Decision Date23 July 1923
Citation194 N.W. 741,49 N.D. 1096
CourtNorth Dakota Supreme Court
PartiesTORGERSON v. MINNEAPOLIS, ST. P. & S. S. M. RY. CO.

OPINION TEXT STARTS HERE

Syllabus by the Court.

The demurrer admits the truth of all well-pleaded facts, but not necessarily the inferences or conclusions drawn therefrom, though alleged in the complaint; facts presumed or reasonably or necessarily inferred from those alleged are also admitted. Legal conclusions or inferences of fact, which are not presumed or which may not be reasonably or necessarily inferred from the facts alleged, are not admitted by the demurrer.

Where plaintiff, a section hand, of three years' experience as a section hand, was directedto unload grain doors piled in three piles in a box car, and where, after removing the central pile, one of the others toppled over, injuring plaintiff, it is held, for reasons stated in the opinion, that such facts, appearing upon the face of the complaint, do not constitute actionable negligence on the part of the defendant, based upon, (a) failure to furnish a reasonably safe place in which to work, or (b) to instruct and warn servant as to the method of work, or of the danger that a pile might fall when the one in the middle was removed.

Where it appears, on the face of the complaint, that the risk or danger, if any, arises by reason of the actual prosecution of the work, because of change in conditions, and the manner in which the work is from time to time prosecuted, the rule that the master must furnish the servant a reasonably safe place to work has no application.

The duty to warn exists only when the master possesses knowledge of risks or dangers, or should, in the exercise of ordinary care for the servant's safety, have such knowledge, not within the knowledge of the servant or discernible by the latter, in the exercise of ordinary care. There is no liability for failure to anticipate danger to a servant or to warn him thereof, unless the master's knowledge of the danger or opportunity to have knowledge thereof, having in mind the master's primary duty to make inquiry, is superior to that of the servant.

It is not the duty of the master to warn or instruct a servant of ordinary intelligence and experience, with his faculties of observation unimpaired, as to the operation of natural laws.

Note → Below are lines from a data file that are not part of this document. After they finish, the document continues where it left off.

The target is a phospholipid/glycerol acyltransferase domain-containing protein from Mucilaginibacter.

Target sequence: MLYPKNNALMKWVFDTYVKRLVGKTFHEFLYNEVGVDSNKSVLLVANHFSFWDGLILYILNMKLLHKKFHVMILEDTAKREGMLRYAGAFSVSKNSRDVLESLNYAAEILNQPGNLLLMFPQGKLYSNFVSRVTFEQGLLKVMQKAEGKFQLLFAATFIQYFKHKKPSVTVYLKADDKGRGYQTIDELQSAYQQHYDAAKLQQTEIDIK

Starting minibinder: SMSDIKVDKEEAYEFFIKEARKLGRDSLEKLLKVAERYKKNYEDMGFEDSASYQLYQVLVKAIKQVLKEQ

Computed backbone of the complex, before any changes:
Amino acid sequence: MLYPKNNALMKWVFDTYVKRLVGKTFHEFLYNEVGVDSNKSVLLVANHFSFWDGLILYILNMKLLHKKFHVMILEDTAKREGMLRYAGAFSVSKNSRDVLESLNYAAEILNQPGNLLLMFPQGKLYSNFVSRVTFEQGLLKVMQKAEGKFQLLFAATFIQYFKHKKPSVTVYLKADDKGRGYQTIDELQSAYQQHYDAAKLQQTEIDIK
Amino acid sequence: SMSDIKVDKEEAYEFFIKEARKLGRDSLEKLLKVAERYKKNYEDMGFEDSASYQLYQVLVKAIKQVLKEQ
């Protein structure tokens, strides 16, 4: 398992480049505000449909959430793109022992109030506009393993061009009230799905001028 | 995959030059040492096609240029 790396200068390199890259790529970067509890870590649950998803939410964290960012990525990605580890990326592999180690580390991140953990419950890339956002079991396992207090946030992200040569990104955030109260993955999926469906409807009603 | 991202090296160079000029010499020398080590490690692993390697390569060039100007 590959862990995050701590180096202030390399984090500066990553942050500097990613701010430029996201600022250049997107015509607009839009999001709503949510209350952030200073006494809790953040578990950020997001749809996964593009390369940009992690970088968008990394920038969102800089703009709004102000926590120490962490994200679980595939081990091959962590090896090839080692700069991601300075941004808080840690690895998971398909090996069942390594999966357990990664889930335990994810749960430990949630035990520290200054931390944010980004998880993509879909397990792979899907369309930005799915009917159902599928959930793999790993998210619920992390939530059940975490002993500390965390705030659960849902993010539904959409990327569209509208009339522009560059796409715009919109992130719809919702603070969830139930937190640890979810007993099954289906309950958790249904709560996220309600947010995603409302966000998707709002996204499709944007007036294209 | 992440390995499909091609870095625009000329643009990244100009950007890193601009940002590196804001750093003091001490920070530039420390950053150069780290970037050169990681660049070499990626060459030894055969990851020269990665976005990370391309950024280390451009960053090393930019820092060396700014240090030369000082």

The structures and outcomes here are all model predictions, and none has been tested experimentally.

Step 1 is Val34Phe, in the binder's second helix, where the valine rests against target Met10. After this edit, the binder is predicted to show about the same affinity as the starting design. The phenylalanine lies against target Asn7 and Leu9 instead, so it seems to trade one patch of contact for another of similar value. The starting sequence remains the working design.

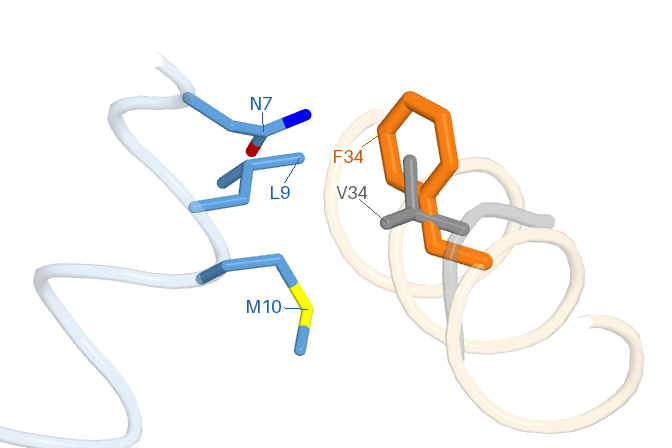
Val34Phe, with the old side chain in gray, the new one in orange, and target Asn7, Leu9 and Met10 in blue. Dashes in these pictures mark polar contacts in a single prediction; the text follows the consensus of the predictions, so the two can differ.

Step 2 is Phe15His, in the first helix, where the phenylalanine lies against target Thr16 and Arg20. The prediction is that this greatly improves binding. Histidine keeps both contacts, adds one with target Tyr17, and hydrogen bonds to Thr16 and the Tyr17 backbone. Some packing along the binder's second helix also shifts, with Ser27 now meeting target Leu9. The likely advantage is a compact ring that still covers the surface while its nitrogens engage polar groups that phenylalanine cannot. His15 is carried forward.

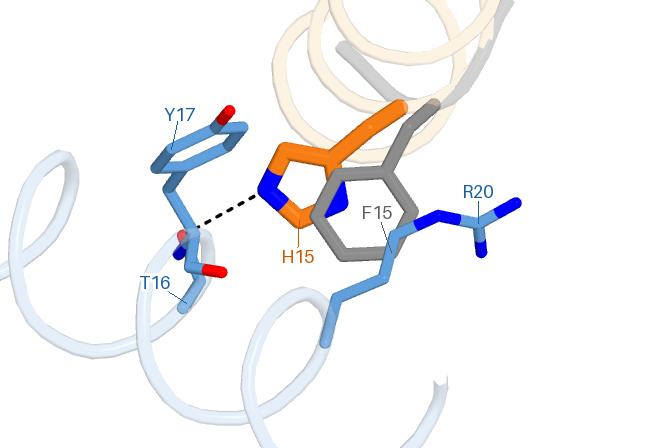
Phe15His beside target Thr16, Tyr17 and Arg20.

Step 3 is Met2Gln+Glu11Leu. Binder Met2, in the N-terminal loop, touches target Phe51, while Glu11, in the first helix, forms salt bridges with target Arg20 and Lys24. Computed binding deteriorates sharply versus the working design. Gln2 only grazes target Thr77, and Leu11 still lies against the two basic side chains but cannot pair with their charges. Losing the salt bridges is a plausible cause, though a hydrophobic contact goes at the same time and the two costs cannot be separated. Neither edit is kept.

The allegation that plaintiff did not “know or appreciate the danger to himself in the sudden shifting of the doors” is not necessarily sufficient to make a case for the jury. If a person of ordinary prudence of the age and experience of the plaintiff, in the same or a similar situation, would have known and appreciated the danger and risk, the servant will be deemed, as a matter of law, to have assumed the risk.

When the complaint, upon its face, fails to show actionable negligence on the part of the defendant, and affirmatively shows that the risk was an ordinary one, and was therefore assumed by the plaintiff, a demurrer thereto should be sustained.

Appeal from District Court, Ramsey County; C. W. Buttz, Judge.

Action by Ole Torgerson against the Minneapolis, St. Paul & Sault Ste. Marie Railway Company. From an order sustaining a demurrer to the complaint, plaintiff appeals. Affirmed with leave to amend.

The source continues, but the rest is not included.